Potts and his colleagues also established a Broader Social Impacts Committee. The committee -- encompassing Buddhist, Christian, Hindu, Humanist, Islamic and Jewish perspectives -- is charged with helping the museum promote public dialogue, particularly on issues "at the intersection of scientific findings and religious reflection." For example, Potts says, the committee has helped the museum answer public queries that go beyond science, and they also participate in decisions related to the training of staff and volunteers.
Training for the exhibit's 120 or so volunteers emphasizes "the importance of a respectful and welcoming place where a conversation can take place about the nature of evidence, the process of science and how people relate science to their religious views of the world," Potts explains. "We try to lower the temperature if it ever gets high." Toward that end, town hall-style public discussion groups regularly take place inside the National Museum of Natural History.
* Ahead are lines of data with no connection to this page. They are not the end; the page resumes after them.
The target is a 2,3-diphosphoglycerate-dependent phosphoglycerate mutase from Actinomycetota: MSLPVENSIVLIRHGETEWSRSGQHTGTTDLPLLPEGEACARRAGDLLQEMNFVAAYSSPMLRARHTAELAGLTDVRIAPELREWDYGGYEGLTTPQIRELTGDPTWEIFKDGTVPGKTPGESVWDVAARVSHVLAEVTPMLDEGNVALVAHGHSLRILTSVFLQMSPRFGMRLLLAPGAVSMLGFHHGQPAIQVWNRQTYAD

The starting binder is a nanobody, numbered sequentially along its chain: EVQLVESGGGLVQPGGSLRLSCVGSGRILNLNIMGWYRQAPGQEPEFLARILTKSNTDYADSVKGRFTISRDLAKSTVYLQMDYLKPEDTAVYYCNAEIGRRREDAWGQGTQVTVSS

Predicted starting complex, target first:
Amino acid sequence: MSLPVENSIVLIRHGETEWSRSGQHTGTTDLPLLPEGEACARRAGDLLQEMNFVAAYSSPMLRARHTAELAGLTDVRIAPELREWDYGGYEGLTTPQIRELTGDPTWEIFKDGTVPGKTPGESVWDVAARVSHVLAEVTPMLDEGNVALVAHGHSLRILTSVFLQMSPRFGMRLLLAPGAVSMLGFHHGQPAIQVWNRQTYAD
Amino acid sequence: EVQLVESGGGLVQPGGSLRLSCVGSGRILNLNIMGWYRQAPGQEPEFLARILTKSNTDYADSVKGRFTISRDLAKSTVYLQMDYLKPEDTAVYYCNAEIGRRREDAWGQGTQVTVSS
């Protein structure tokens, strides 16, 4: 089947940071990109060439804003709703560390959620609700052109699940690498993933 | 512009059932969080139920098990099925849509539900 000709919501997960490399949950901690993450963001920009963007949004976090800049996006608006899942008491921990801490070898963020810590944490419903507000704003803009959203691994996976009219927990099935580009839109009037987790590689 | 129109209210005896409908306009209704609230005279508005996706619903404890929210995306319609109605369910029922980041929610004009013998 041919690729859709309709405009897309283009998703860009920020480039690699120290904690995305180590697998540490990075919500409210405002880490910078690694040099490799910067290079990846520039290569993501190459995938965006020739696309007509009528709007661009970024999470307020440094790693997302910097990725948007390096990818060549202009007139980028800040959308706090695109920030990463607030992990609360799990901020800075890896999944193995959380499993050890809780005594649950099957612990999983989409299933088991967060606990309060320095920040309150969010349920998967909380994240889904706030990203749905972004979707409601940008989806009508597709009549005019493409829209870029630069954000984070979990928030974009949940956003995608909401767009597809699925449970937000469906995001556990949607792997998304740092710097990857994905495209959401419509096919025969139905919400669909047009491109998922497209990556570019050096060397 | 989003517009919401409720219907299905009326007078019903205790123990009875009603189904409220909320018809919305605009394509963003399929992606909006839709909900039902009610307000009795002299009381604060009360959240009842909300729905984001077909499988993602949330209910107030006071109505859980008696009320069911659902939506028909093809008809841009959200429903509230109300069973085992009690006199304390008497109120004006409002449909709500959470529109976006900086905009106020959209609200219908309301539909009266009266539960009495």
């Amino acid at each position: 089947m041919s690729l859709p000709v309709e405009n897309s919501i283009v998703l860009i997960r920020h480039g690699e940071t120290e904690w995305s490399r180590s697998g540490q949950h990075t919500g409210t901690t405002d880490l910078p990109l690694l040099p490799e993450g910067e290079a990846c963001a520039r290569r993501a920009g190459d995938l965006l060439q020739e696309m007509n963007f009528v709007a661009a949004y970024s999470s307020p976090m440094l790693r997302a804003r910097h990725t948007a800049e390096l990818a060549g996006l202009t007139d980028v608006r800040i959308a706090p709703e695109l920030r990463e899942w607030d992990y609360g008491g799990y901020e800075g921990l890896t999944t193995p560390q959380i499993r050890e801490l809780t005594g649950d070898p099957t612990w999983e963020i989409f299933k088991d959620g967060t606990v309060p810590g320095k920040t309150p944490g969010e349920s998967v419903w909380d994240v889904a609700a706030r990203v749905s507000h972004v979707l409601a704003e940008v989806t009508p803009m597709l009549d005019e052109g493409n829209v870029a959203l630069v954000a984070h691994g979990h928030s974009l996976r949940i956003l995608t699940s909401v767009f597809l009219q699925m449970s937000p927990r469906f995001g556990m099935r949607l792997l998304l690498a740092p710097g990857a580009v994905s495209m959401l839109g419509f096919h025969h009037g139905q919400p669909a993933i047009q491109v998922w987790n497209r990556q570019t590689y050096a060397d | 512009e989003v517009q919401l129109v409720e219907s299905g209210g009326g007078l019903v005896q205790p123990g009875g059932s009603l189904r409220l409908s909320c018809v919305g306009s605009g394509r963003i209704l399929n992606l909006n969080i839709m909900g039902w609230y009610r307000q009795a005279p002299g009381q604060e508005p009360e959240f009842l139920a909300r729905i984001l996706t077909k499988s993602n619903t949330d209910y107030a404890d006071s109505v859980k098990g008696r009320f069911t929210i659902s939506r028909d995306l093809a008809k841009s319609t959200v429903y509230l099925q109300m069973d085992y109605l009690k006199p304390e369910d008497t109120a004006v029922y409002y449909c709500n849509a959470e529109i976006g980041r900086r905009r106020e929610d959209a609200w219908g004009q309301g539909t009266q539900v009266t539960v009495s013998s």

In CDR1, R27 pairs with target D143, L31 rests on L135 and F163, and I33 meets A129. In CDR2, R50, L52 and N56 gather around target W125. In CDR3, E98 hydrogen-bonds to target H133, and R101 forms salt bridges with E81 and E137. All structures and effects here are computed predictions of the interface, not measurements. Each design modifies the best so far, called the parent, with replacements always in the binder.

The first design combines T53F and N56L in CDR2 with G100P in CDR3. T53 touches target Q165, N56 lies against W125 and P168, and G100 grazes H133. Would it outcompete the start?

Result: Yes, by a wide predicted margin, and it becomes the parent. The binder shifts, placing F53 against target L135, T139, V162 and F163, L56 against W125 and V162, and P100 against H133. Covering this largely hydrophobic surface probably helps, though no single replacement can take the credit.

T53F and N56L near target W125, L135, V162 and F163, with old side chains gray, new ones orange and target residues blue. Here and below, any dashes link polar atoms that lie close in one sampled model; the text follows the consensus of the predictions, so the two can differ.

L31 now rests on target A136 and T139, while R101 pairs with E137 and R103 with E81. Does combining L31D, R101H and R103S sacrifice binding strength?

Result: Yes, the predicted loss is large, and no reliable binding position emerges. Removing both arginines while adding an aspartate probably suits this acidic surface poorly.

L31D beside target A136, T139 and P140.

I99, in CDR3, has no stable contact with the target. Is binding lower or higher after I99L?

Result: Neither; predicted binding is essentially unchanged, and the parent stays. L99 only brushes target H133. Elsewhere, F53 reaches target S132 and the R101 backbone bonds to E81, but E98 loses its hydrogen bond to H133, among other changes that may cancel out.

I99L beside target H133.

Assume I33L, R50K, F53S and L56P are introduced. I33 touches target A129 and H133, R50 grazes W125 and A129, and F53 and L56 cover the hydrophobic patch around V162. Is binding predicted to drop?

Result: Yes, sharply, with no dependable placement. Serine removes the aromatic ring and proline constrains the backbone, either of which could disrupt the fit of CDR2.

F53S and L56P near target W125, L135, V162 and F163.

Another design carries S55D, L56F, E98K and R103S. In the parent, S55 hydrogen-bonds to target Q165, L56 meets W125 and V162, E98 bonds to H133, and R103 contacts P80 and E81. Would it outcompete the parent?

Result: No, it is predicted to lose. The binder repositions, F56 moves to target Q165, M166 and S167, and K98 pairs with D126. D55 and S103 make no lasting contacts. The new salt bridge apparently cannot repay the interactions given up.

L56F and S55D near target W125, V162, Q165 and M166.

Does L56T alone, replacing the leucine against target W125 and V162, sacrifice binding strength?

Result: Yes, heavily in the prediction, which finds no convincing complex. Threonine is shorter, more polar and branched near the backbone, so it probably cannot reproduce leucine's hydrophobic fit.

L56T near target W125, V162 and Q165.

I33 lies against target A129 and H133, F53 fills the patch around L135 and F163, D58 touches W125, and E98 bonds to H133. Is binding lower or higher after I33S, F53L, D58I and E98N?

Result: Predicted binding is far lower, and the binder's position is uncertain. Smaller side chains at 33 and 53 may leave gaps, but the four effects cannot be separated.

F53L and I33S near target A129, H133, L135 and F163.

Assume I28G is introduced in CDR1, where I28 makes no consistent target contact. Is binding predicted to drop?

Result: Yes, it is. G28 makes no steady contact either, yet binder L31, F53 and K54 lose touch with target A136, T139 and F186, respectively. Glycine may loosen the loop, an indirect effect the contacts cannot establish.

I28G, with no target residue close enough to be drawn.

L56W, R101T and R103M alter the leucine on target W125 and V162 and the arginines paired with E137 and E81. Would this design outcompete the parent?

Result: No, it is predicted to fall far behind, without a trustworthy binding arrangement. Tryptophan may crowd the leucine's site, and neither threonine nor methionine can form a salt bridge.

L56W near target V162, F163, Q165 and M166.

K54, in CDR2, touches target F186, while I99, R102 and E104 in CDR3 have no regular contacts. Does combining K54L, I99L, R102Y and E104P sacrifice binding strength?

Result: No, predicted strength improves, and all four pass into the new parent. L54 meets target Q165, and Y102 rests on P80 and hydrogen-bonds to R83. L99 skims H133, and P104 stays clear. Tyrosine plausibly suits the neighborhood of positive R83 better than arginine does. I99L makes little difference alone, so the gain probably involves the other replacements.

Special "hot topic" events focus on a science-religion issue on the last Friday of every other month. Interactive resources on the museum's Web site also help visitors feel at ease before they set out to tour the exhibit.
All of these and other tactics have allowed the museum to move "beyond the stereotype that scientists only believe one thing and people with strong religious views can only believe another," Potts says.
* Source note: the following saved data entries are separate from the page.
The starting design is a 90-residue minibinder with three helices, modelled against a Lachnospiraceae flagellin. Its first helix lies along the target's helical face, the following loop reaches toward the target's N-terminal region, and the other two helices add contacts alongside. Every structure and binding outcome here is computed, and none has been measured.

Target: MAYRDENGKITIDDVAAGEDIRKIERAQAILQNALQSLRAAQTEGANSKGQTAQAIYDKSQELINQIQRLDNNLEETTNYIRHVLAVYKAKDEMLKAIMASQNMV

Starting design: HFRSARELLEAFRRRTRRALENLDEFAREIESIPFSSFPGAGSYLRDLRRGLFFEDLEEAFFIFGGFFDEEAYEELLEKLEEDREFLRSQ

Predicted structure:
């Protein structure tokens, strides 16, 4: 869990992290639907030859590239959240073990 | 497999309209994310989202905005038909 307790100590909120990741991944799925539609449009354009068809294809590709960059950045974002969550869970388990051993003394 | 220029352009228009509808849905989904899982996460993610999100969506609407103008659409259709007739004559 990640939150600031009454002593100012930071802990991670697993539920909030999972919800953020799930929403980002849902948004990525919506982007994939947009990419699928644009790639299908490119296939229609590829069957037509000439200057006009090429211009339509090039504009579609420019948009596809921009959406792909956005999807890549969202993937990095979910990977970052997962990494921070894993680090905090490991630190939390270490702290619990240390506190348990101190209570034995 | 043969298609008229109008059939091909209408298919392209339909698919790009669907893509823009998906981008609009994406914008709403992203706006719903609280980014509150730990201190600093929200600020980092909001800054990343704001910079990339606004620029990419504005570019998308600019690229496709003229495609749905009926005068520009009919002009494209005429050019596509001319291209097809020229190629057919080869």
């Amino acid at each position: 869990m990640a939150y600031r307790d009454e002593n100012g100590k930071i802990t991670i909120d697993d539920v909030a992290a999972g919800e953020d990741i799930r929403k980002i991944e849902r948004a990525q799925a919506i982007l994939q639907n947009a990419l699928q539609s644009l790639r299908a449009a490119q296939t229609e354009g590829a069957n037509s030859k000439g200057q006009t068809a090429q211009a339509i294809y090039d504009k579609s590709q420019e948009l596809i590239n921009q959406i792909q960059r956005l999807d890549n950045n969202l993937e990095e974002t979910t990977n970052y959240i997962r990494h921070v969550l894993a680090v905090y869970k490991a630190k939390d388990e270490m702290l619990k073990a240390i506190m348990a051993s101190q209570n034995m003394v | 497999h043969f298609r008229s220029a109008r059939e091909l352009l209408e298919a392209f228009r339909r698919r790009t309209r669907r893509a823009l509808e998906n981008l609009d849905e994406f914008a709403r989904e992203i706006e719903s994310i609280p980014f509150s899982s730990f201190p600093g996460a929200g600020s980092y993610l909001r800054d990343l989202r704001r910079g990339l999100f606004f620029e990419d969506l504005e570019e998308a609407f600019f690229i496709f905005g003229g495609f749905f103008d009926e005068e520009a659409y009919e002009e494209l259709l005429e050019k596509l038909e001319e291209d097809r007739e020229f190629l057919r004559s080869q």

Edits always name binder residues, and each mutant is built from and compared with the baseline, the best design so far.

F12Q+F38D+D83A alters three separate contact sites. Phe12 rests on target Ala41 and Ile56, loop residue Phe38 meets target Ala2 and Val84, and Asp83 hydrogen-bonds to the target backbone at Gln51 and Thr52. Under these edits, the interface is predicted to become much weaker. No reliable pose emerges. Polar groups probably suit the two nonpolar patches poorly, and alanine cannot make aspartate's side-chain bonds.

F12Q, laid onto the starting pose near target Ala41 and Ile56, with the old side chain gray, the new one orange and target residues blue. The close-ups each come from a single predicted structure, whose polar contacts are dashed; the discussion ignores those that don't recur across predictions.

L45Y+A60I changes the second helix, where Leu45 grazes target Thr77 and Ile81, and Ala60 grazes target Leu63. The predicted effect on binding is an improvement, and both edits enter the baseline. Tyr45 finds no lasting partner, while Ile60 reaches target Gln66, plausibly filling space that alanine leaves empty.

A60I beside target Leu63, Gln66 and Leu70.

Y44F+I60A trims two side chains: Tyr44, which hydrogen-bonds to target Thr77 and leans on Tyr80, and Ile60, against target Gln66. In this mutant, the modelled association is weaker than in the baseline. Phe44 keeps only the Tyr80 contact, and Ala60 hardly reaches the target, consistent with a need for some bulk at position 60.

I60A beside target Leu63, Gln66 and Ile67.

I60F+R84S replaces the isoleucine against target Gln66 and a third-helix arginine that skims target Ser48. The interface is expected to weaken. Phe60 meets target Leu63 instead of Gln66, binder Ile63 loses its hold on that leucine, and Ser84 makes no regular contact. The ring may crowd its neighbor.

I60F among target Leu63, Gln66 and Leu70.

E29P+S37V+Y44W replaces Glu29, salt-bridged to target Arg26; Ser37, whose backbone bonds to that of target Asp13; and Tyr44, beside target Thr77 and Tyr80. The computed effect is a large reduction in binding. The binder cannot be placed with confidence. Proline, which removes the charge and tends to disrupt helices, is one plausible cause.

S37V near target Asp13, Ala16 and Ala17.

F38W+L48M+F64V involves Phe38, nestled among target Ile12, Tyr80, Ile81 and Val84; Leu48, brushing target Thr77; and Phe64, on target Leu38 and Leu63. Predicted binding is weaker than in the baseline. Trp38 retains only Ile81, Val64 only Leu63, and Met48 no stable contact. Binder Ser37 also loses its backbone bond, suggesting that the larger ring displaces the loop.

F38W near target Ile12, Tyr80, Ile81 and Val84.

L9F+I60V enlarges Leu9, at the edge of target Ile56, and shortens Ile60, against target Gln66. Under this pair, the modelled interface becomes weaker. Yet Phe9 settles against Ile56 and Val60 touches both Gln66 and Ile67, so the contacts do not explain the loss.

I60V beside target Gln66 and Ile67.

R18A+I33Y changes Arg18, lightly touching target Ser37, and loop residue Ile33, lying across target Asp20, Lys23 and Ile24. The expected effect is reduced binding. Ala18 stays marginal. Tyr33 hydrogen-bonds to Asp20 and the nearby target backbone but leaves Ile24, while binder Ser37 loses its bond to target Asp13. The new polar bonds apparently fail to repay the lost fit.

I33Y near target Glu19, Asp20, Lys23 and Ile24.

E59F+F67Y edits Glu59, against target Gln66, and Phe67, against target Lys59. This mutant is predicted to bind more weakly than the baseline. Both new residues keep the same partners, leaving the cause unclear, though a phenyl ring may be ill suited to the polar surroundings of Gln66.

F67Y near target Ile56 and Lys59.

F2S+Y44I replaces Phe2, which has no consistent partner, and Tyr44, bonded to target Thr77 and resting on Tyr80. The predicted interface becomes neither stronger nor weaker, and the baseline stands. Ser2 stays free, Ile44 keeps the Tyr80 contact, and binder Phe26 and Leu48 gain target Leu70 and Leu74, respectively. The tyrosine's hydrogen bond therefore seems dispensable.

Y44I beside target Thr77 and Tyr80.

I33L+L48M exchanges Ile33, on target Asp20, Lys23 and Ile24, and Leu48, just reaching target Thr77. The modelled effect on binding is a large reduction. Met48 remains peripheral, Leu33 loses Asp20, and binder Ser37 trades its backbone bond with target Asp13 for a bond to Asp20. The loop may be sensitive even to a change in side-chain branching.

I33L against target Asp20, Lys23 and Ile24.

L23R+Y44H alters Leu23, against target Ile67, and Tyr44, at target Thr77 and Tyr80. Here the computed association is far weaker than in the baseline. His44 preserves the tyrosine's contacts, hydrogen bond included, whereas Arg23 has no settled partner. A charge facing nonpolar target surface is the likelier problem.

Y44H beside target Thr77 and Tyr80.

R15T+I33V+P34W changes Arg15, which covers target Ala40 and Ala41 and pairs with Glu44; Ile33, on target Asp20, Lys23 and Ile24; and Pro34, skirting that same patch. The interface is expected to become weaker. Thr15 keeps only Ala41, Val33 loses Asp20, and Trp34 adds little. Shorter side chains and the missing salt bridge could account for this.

The Smithsonian's Hall of Human Origins is only one case study in how science centers are successfully engaging the public on issues at the intersection of science and religion. By the way, I'm delighted that similar public-engagement strategies will be broadly leveraged during the USA Science & Engineering Festival, which will culminate October 23-24 with an expo on the National Mall. Among the many activities at the expo is, for example, an "Evolution Thought Trail" organized by a multidisciplinary coalition of scientific organizations.
The Association of Science-Technology Centers represents 600 members and 444 science centers and museums in 45 countries. The group estimates that 59.4 million visits were made to 342 member institutions in the United States in 2009. Those numbers represent a wealth of opportunities to engage the public with science, thereby easing tensions at the interface of science and religion.
Photo: Richard Potts, director of the Smithsonian's David H. Koch Hall of Human Origins at the National Museum of Natural History, interacts with a group of young visitors.